◆ **Try it**
Lines with the word "starting": copy all of them from the entries below.

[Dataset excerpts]
┄┄┄┄┄┄┄┄┄┄

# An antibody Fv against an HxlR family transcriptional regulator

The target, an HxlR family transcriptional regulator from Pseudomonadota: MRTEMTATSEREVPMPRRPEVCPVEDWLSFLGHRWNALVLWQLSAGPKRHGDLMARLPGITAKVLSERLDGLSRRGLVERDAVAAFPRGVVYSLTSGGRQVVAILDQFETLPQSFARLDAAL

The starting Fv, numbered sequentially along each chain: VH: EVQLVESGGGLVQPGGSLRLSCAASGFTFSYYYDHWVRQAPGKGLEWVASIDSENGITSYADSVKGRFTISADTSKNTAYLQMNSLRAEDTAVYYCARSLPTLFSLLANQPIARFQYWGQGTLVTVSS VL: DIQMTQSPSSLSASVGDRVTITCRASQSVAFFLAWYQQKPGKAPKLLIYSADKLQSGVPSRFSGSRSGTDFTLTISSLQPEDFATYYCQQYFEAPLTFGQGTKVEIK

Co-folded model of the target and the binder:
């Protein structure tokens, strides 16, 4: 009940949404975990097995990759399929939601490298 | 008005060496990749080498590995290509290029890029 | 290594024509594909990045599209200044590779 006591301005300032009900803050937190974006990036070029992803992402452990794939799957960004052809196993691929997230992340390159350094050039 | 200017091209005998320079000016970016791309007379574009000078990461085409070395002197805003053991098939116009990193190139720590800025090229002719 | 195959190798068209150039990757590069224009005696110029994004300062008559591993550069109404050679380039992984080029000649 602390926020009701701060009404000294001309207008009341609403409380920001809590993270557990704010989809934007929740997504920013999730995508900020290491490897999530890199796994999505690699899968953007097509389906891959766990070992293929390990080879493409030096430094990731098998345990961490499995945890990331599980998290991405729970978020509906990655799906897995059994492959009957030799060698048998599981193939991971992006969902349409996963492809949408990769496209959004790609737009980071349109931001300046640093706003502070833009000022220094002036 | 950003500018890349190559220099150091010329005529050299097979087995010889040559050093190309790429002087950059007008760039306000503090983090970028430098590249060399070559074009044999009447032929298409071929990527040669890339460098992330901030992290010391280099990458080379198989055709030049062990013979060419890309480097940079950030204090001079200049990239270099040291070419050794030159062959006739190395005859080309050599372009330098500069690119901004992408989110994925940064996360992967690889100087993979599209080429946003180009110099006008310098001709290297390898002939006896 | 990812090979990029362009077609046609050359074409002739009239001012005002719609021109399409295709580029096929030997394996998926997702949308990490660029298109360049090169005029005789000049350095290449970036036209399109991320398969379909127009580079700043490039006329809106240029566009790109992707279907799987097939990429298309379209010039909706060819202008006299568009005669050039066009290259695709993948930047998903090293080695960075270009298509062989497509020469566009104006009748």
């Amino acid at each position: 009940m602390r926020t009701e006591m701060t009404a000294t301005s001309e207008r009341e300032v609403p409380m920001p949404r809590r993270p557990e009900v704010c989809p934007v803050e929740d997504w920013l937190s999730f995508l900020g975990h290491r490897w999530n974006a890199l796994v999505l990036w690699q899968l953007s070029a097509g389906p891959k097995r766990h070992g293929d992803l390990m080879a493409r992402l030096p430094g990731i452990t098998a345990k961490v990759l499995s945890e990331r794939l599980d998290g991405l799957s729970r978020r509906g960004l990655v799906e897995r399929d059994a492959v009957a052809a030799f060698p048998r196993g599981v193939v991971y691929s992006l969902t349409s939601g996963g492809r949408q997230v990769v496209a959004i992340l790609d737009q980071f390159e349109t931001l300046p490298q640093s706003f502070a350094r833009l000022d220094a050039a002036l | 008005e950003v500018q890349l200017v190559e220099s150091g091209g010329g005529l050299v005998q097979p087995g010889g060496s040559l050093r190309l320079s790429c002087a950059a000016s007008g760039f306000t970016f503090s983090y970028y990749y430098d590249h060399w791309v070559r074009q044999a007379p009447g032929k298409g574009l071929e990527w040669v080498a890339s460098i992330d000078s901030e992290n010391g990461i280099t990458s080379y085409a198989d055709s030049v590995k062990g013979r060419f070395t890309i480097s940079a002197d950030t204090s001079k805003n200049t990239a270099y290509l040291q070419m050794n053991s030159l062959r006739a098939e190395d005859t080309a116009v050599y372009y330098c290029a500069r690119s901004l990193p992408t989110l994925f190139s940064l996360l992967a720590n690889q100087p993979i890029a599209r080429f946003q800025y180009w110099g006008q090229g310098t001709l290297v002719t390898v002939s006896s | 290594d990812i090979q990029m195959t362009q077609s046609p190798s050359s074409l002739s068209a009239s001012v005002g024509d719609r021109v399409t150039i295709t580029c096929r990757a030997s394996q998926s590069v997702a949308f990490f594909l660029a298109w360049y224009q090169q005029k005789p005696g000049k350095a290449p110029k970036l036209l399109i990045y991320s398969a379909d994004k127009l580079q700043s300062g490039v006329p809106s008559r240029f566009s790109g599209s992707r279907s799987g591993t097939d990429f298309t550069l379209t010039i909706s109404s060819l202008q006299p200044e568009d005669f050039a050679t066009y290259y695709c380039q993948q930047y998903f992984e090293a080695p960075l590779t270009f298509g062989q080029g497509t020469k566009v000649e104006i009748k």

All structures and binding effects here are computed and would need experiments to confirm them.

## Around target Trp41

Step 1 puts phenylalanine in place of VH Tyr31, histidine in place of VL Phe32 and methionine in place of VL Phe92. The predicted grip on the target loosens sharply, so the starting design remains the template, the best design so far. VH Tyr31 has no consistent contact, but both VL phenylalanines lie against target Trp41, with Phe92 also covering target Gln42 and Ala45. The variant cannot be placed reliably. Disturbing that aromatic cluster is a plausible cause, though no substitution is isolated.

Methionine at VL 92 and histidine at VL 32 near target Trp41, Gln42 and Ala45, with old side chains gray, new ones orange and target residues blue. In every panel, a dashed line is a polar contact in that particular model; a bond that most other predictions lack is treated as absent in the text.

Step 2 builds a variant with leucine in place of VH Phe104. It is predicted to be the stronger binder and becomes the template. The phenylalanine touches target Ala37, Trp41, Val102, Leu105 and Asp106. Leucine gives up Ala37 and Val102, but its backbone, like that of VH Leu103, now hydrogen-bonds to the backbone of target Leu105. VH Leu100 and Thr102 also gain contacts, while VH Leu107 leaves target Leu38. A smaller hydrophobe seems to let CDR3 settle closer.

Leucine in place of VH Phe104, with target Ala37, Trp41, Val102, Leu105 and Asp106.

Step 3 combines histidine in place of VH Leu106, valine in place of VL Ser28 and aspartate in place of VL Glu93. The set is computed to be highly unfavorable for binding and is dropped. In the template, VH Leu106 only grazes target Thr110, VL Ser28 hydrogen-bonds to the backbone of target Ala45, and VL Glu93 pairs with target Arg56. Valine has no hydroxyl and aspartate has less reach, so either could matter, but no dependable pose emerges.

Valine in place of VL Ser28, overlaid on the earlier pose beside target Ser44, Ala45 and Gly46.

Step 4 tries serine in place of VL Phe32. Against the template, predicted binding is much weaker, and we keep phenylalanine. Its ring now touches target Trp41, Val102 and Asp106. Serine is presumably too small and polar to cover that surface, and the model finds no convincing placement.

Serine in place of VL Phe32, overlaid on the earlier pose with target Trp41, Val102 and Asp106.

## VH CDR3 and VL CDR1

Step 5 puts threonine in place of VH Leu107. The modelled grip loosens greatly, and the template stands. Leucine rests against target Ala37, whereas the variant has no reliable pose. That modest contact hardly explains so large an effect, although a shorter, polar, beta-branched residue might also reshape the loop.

┄┄┄┄┄┄┄┄┄┄

◆ **Written solution**
The starting Fv, numbered sequentially along each chain: VH: EVQLVESGGGLVQPGGSLRLSCAASGFTFSYYYDHWVRQAPGKGLEWVASIDSENGITSYADSVKGRFTISADTSKNTAYLQMNSLRAEDTAVYYCARSLPTLFSLLANQPIARFQYWGQGTLVTVSS VL: DIQMTQSPSSLSASVGDRVTITCRASQSVAFFLAWYQQKPGKAPKLLIYSADKLQSGVPSRFSGSRSGTDFTLTISSLQPEDFATYYCQQYFEAPLTFGQGTKVEIK
Step 1 puts phenylalanine in place of VH Tyr31, histidine in place of VL Phe32 and methionine in place of VL Phe92. The predicted grip on the target loosens sharply, so the starting design remains the template, the best design so far. VH Tyr31 has no consistent contact, but both VL phenylalanines lie against target Trp41, with Phe92 also covering target Gln42 and Ala45. The variant cannot be placed reliably. Disturbing that aromatic cluster is a plausible cause, though no substitution is isolated.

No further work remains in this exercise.